黎淮哄著師姐高興的同時也沒落下修行的速度。
今日葉汝依心情不錯,由溫漪陪著一起坐在樹蔭下,指點著黎淮的劍術,偶爾有一招半式沒練好的,就會督促著他重新練個上百遍,可謂是十分的嚴格。
黎淮痛並快樂著,結束的時候差點沒累癱在地上。
按理來說,他身為元嬰修士,是絕對不可能僅僅只是練劍就累成這樣的,可最近他總有種莫名的疲憊感,像是被鬼上身了一樣,渾身都沒什麼力氣。
他還以為自己生病了,去找薛長老診脈看病,又什麼問題都沒有。
“小師弟,你沒事吧?”
溫漪看出他似乎不太舒服,連臉色都變得蒼白了許多,不由得掛上了擔憂的神情。
葉汝依雖然沒說話,但卻一瞬不瞬的盯著他,顯然也是十分憂心的。
黎淮強撐著坐起身,故作瀟灑道:“我壯得跟牛一樣哪裡有事啊,不過是逗師姐們開心罷了,沒想到還真把師姐們騙進去了。”
他嬉皮笑臉的,看起來還真像是在裝病,溫漪沒好氣的橫他一眼:“小師弟跟誰學得這麼壞?想把師姐嚇死不成?”
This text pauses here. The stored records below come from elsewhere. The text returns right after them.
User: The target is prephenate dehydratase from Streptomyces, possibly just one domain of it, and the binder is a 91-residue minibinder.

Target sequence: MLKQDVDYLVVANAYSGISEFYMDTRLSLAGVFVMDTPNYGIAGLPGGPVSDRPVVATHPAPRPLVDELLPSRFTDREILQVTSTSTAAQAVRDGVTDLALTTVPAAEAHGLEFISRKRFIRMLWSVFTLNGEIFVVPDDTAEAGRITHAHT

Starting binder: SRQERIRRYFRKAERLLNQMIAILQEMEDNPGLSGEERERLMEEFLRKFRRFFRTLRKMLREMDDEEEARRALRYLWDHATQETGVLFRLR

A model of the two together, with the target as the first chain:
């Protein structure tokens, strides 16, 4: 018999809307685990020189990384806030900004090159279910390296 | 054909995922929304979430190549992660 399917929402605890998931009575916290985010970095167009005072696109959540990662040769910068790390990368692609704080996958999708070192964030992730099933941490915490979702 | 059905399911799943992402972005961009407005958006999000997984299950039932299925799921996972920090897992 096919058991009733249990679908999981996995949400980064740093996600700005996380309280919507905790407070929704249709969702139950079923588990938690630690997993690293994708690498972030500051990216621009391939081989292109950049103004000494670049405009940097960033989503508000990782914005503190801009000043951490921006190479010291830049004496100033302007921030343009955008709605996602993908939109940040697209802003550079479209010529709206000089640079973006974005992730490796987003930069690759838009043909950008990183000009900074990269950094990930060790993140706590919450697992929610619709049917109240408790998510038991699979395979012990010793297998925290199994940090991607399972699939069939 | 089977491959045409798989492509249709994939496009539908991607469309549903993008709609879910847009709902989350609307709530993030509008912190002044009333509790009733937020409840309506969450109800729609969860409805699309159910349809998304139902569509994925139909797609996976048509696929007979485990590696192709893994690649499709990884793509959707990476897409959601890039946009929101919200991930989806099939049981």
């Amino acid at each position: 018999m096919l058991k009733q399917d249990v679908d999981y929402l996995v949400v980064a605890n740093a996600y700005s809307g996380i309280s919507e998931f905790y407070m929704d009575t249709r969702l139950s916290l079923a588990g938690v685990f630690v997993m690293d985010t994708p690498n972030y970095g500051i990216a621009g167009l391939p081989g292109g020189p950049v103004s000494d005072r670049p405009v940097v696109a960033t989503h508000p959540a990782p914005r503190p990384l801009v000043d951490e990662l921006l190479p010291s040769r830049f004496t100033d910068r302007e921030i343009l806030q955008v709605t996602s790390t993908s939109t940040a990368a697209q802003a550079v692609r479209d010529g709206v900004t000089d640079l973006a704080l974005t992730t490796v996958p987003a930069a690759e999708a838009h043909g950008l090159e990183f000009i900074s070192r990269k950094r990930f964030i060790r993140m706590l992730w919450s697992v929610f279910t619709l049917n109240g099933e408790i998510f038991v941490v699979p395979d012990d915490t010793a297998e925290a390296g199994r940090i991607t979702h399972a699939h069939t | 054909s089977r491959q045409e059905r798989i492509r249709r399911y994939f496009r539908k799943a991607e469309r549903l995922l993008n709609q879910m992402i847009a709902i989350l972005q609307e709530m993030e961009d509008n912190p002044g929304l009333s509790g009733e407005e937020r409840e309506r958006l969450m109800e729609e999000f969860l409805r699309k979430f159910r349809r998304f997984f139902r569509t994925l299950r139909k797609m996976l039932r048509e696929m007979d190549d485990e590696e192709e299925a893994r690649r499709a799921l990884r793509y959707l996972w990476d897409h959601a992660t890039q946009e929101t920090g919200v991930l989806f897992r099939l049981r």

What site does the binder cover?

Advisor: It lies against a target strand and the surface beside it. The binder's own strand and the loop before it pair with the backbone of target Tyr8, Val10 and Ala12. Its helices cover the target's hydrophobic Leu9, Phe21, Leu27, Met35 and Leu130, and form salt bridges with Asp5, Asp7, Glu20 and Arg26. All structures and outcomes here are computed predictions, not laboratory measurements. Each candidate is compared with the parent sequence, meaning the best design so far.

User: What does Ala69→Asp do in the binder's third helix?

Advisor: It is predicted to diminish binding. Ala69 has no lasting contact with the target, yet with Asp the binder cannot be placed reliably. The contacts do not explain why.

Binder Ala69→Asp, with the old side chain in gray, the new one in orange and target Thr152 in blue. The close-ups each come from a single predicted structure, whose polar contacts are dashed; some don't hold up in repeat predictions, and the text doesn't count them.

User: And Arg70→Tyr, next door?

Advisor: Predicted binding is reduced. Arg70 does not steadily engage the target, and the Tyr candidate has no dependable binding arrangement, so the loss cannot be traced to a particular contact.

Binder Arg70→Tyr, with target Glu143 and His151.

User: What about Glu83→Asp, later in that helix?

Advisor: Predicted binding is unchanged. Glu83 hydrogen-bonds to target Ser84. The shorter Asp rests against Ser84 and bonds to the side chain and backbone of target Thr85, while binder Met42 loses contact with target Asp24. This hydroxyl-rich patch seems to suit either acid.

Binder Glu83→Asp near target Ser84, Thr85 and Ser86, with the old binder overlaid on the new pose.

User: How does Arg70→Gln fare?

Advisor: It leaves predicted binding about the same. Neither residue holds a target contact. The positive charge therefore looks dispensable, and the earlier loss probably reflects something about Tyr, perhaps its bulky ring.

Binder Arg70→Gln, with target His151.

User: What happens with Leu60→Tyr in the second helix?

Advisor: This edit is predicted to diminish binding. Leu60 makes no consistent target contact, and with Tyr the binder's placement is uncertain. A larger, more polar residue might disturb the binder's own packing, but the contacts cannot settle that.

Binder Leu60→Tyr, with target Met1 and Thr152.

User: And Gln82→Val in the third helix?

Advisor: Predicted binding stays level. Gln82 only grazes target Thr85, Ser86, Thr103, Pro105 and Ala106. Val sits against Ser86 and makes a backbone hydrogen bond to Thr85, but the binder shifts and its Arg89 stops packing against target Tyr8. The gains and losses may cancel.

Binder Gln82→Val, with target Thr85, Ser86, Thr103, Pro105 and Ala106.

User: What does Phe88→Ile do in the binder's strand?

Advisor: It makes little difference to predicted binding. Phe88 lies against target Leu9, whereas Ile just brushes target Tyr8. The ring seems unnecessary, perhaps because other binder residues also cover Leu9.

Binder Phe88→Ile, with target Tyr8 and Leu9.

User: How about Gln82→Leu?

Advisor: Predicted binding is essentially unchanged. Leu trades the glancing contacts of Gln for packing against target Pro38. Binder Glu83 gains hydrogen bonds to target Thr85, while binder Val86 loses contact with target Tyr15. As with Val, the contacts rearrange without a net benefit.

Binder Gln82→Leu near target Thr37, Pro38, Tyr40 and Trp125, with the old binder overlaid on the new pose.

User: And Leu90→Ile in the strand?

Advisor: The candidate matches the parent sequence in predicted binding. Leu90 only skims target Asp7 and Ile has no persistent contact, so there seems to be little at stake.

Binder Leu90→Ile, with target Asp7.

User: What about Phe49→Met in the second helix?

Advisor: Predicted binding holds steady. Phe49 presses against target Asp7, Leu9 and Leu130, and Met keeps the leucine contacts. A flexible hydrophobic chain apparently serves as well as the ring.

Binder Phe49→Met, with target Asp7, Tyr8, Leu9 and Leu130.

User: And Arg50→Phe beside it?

葉汝依一口咬定道:“一看就是寇和那小子帶壞的,平日裡就他最沒個正行。”
溫漪聽後竟認真思索了片刻,然後點頭附和:“就是,肯定是他。”
“敢帶壞小師弟,回頭收拾收拾他才行。”
莫名其妙就害了寇和的黎淮:“…………”
他完全不敢反駁兩位師姐,心裡默默的跟寇和說了一聲對不起,然後理所當然的就將黑鍋甩到了他頭上去。
與兩位師姐告別,黎淮便拖著疲憊的身體回了房。
房內的供臺上,唯一放著的引魂燈火苗跳躍,時而微弱,時而竄高,活躍得緊。
火焰中心處,原身的魂魄已經不再像一開始那樣呈透明狀,不經意的一眼掃去,只會覺得那是個縮小版的小人。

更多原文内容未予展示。